> Exercise aim: Look through the listing below for the line with "The glutamine met" and the line with "Binder G21, at". Copy both, along with every line between them, exactly and with no pictures.
Start of Exercise material
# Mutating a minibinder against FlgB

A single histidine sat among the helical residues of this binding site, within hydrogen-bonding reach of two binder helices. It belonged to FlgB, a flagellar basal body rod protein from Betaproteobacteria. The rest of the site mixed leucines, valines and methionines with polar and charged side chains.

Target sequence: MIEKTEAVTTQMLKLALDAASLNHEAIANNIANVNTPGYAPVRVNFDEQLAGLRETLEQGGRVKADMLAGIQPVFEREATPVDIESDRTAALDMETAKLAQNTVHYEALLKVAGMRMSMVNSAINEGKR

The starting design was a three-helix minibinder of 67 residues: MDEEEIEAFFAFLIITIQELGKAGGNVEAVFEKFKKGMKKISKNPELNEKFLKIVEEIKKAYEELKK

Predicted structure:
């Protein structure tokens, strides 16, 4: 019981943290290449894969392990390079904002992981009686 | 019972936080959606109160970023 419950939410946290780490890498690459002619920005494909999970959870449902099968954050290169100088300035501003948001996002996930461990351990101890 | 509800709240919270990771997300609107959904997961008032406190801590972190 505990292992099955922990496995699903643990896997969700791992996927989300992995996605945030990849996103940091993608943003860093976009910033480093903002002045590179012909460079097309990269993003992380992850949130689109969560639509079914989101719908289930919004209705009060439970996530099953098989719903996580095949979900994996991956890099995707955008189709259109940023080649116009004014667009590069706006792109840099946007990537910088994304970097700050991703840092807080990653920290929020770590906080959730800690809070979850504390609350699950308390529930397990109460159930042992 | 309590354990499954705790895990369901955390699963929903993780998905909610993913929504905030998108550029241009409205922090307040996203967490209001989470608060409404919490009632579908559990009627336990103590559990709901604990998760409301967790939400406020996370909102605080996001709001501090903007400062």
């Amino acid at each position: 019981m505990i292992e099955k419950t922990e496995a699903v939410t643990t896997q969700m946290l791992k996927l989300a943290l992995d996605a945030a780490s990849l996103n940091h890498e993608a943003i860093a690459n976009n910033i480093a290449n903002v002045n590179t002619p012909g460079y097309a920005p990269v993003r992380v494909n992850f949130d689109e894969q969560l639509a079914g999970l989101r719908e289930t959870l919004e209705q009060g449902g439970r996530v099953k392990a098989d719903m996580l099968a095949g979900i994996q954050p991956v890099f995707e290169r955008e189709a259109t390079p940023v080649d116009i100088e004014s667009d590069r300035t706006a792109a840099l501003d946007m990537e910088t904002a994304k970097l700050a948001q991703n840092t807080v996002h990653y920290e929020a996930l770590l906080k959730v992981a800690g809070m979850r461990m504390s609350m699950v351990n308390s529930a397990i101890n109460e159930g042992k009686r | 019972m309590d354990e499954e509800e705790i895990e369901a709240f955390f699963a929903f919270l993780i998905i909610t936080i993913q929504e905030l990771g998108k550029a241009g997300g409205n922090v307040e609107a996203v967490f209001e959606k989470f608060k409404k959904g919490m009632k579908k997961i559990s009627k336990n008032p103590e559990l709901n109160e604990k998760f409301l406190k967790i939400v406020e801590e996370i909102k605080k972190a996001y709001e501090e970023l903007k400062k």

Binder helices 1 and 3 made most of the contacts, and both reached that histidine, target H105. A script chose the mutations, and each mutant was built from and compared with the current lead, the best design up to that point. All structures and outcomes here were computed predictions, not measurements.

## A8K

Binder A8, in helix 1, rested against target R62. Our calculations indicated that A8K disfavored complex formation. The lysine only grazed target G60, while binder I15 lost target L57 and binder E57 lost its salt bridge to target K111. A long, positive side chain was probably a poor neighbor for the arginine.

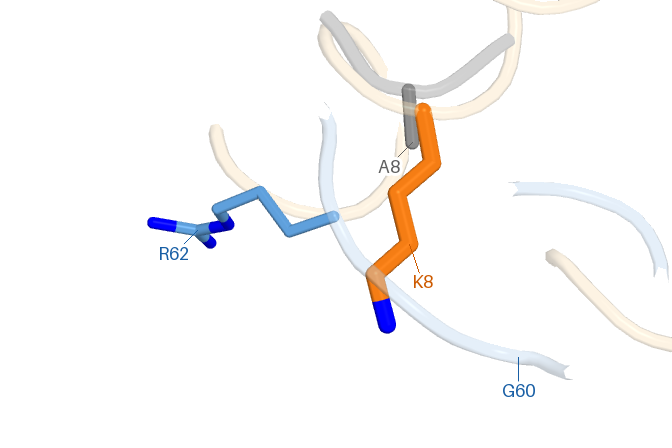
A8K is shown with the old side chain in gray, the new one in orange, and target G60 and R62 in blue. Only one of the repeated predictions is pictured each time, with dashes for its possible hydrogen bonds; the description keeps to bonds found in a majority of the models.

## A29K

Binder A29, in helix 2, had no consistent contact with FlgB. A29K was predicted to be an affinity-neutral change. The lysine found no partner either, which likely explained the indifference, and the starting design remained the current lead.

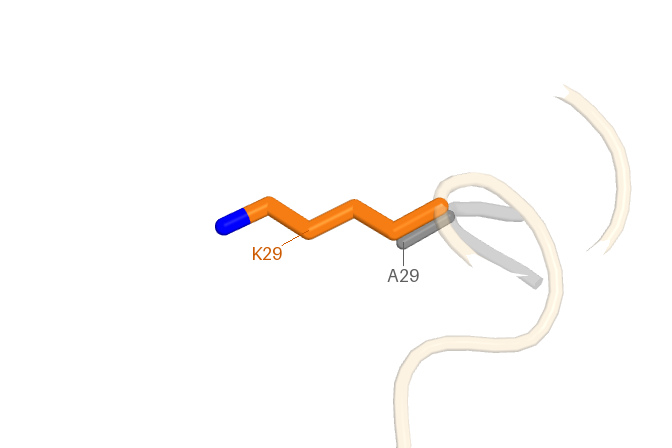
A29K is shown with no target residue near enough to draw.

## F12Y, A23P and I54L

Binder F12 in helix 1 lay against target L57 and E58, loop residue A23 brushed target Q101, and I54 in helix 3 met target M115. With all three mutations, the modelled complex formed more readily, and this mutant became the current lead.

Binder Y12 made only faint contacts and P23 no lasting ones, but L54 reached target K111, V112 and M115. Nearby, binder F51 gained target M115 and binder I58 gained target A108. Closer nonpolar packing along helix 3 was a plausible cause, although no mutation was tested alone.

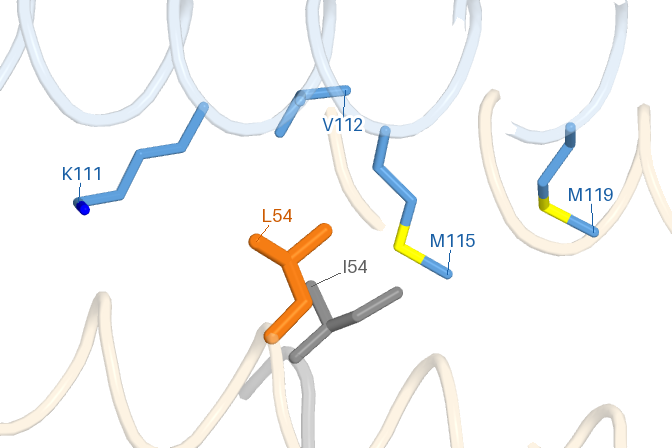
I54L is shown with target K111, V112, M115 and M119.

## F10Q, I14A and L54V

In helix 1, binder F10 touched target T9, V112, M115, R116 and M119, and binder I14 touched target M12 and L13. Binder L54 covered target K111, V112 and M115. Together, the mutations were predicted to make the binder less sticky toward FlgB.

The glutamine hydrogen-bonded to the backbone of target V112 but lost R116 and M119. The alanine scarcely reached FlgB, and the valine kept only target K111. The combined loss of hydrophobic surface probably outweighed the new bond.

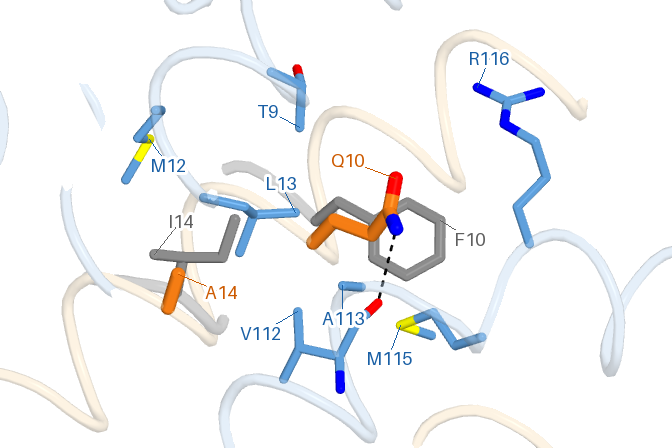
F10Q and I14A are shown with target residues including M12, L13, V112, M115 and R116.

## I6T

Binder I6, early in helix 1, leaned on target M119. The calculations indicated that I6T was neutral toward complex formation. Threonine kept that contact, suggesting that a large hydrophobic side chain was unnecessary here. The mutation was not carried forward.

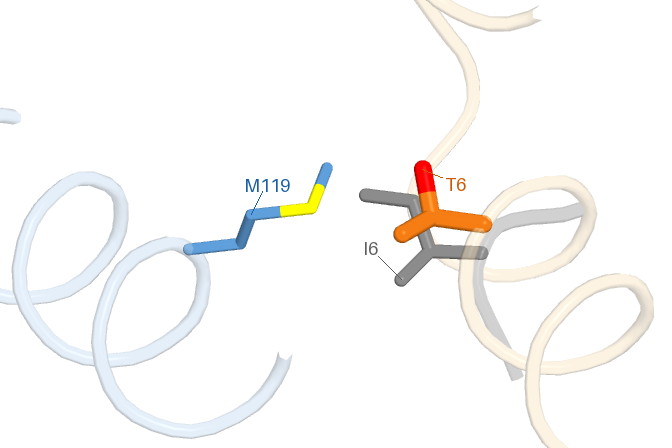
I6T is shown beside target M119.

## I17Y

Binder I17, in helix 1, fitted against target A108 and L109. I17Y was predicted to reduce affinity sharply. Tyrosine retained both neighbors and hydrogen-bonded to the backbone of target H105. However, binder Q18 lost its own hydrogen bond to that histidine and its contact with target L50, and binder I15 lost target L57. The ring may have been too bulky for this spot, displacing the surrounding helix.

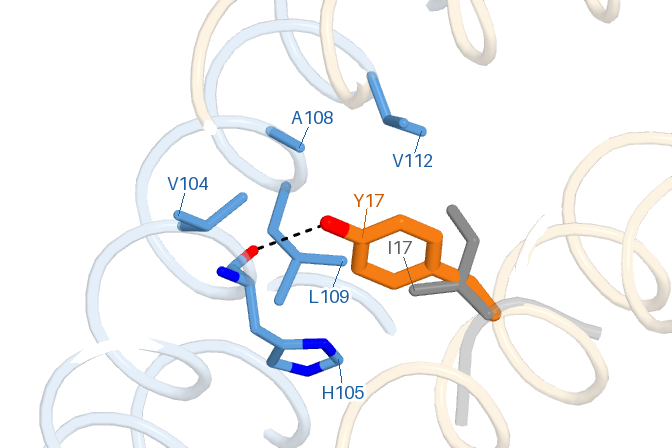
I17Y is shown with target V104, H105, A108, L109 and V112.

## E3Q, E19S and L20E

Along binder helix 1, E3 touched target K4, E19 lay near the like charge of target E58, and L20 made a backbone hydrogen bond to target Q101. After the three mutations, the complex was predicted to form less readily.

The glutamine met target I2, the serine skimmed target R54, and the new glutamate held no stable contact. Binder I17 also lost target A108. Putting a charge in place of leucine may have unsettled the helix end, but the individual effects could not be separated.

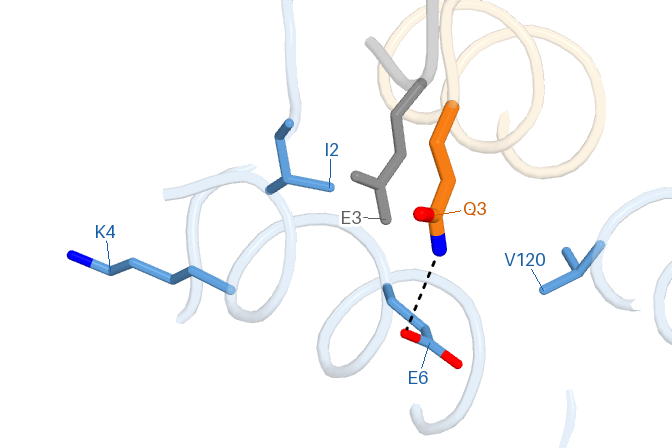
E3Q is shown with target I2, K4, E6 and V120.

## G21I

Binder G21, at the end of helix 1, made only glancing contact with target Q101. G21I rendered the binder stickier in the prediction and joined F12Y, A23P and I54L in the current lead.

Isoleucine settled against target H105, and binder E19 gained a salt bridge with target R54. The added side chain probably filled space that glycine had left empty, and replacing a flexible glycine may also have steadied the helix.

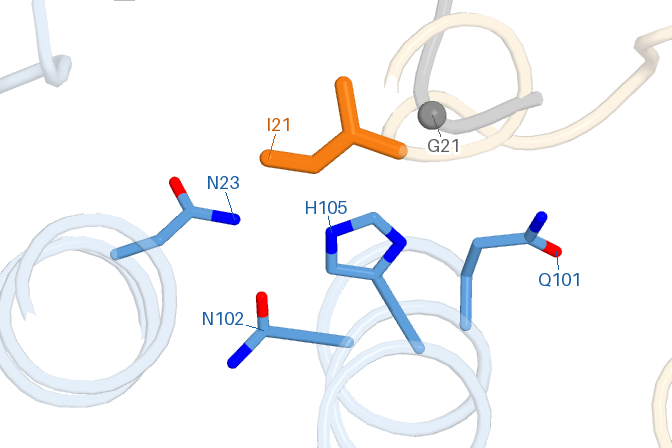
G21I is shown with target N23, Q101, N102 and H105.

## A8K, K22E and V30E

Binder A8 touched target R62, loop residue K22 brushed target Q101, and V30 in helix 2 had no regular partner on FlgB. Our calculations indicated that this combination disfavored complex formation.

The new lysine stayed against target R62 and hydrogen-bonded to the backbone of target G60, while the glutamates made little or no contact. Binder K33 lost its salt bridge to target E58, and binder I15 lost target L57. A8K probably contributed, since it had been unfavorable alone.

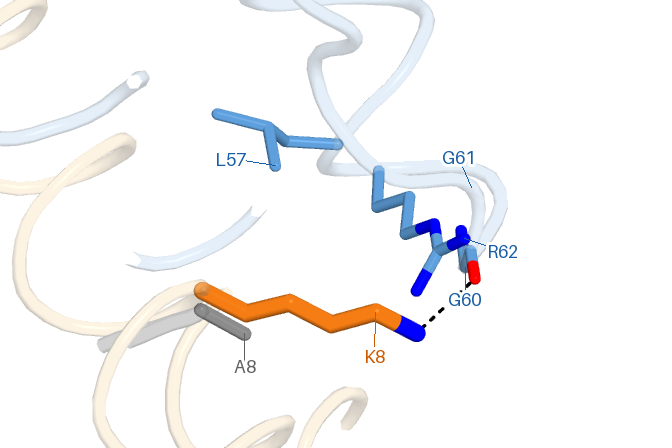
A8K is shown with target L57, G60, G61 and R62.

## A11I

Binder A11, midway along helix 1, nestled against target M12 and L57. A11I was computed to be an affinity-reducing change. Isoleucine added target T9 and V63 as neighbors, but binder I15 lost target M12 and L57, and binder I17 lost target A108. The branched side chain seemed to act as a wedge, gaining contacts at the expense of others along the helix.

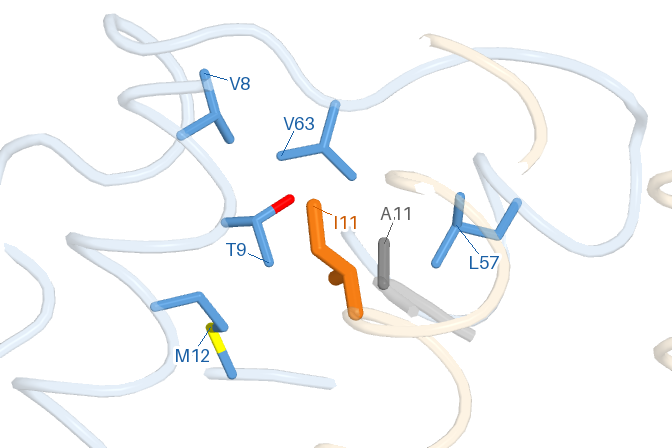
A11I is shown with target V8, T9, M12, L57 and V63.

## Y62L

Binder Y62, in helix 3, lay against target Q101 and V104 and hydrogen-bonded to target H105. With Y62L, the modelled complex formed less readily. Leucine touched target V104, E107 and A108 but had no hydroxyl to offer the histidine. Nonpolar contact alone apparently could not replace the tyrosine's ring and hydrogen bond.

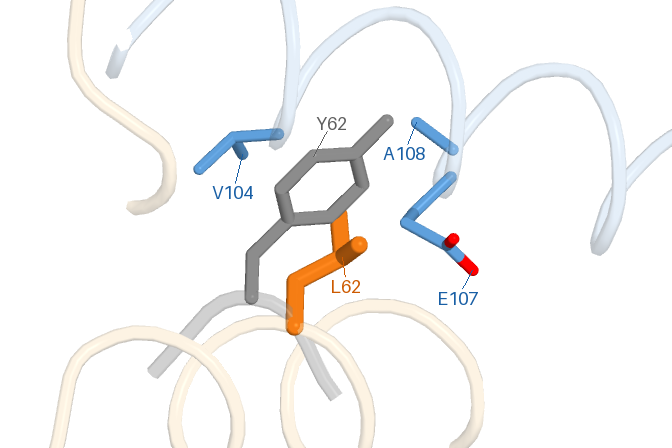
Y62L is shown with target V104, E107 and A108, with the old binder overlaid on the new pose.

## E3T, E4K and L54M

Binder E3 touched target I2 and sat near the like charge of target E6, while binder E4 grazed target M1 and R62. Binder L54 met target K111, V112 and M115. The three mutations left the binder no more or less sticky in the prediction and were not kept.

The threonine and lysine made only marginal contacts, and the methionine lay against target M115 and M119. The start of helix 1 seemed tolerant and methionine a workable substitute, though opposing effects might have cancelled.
End of Exercise material
> Exercise output:
The glutamine met target I2, the serine skimmed target R54, and the new glutamate held no stable contact. Binder I17 also lost target A108. Putting a charge in place of leucine may have unsettled the helix end, but the individual effects could not be separated.

E3Q is shown with target I2, K4, E6 and V120.

## G21I

Binder G21, at the end of helix 1, made only glancing contact with target Q101. G21I rendered the binder stickier in the prediction and joined F12Y, A23P and I54L in the current lead.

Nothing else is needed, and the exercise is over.